What to do -> From the records below, print exactly the lines starting at the one containing "Y to R at position" and ending at the one containing "Biochemist: How do", ends included, and nothing else.

Data records ->
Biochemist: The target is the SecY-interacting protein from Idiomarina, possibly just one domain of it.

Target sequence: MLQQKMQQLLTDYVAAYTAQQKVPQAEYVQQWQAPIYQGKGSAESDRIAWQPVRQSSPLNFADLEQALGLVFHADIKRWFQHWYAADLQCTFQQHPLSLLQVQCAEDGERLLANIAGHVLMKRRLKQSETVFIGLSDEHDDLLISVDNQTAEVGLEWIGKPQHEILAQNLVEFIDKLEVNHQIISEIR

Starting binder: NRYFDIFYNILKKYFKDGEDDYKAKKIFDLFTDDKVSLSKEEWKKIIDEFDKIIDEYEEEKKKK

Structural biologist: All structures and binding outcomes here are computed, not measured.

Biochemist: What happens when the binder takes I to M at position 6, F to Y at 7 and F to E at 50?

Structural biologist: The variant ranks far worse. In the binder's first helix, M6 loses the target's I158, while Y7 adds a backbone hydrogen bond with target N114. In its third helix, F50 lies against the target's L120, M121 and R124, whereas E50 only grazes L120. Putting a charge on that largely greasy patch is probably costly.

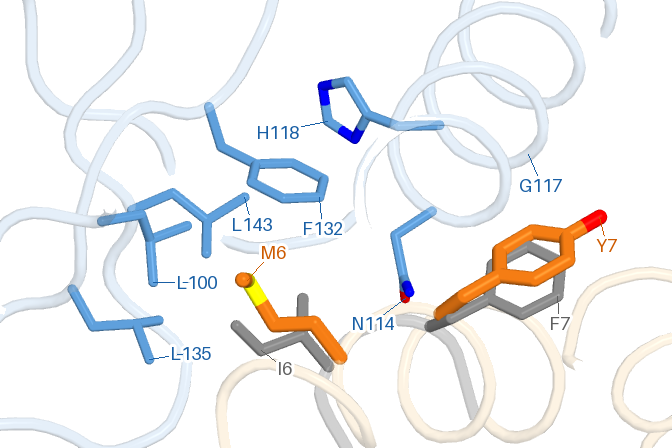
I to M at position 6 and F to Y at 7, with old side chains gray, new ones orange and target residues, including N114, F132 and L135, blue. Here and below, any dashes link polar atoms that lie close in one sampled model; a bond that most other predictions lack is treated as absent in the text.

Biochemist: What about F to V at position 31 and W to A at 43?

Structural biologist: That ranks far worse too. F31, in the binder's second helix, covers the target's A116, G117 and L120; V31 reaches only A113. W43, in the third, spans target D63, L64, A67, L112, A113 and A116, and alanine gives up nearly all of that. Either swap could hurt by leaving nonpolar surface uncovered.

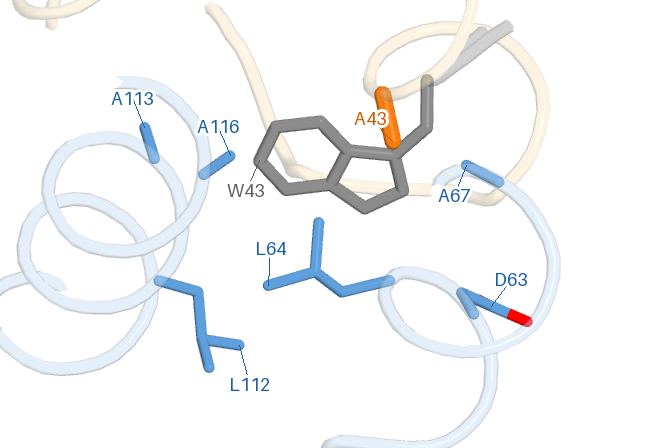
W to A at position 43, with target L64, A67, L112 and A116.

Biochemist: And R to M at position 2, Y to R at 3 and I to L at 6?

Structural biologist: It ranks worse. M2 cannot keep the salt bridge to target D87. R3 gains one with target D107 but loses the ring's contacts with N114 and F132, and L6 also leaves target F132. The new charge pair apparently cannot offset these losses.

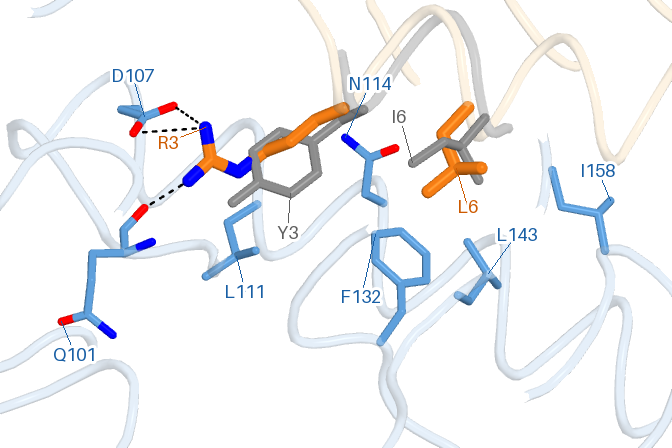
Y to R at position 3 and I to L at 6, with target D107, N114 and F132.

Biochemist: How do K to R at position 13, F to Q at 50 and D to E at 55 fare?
--
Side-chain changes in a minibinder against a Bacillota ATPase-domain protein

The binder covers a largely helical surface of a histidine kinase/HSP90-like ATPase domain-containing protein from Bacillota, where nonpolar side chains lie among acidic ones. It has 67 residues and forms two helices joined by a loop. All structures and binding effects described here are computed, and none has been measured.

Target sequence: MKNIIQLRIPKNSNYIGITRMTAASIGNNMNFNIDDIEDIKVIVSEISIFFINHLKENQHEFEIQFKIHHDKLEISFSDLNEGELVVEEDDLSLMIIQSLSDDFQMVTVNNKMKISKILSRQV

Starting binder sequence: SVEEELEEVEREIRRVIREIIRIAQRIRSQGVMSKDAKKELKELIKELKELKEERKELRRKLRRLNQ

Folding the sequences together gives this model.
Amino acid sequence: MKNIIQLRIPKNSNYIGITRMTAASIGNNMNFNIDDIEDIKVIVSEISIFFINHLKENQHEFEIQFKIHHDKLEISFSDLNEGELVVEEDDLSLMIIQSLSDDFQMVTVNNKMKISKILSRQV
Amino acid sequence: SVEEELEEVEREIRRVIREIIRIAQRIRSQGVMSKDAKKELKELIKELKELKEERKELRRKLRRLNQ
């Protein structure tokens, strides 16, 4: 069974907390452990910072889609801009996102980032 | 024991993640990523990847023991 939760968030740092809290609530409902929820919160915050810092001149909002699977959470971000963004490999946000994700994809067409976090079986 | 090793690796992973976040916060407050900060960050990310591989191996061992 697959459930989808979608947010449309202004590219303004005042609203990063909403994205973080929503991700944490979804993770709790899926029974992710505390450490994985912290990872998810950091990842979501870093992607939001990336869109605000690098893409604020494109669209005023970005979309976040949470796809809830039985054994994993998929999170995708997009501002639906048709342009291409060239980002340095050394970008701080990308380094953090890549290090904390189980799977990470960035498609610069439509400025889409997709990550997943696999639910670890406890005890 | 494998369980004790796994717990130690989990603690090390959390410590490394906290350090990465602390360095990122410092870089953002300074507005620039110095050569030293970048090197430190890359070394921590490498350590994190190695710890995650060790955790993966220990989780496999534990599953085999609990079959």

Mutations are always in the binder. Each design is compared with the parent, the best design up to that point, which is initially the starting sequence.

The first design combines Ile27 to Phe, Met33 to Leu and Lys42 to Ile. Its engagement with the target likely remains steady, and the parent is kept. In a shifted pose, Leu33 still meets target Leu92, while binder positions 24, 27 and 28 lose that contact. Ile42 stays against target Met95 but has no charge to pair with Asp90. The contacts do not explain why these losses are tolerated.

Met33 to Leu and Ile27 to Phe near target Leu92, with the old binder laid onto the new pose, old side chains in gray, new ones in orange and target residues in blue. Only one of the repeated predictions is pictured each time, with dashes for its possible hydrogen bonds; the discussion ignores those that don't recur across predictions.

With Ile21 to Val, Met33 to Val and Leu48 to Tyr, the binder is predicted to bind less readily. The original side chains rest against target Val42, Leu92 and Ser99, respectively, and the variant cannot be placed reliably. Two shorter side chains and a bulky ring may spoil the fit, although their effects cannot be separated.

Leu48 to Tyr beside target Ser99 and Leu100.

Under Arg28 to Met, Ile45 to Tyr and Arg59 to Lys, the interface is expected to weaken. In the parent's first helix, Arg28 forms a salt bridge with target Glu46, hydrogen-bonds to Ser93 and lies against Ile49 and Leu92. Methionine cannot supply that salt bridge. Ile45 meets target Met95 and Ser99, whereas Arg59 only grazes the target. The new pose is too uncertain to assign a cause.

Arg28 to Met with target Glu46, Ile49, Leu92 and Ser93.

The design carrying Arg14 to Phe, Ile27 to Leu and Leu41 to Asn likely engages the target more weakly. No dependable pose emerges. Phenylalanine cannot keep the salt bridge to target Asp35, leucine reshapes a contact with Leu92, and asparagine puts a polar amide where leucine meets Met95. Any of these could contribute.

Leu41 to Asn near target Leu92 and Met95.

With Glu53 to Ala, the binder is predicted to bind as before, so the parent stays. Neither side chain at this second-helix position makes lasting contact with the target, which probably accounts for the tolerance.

Exercise result ->
Y to R at position 3 and I to L at 6, with target D107, N114 and F132.

Biochemist: How do K to R at position 13, F to Q at 50 and D to E at 55 fare?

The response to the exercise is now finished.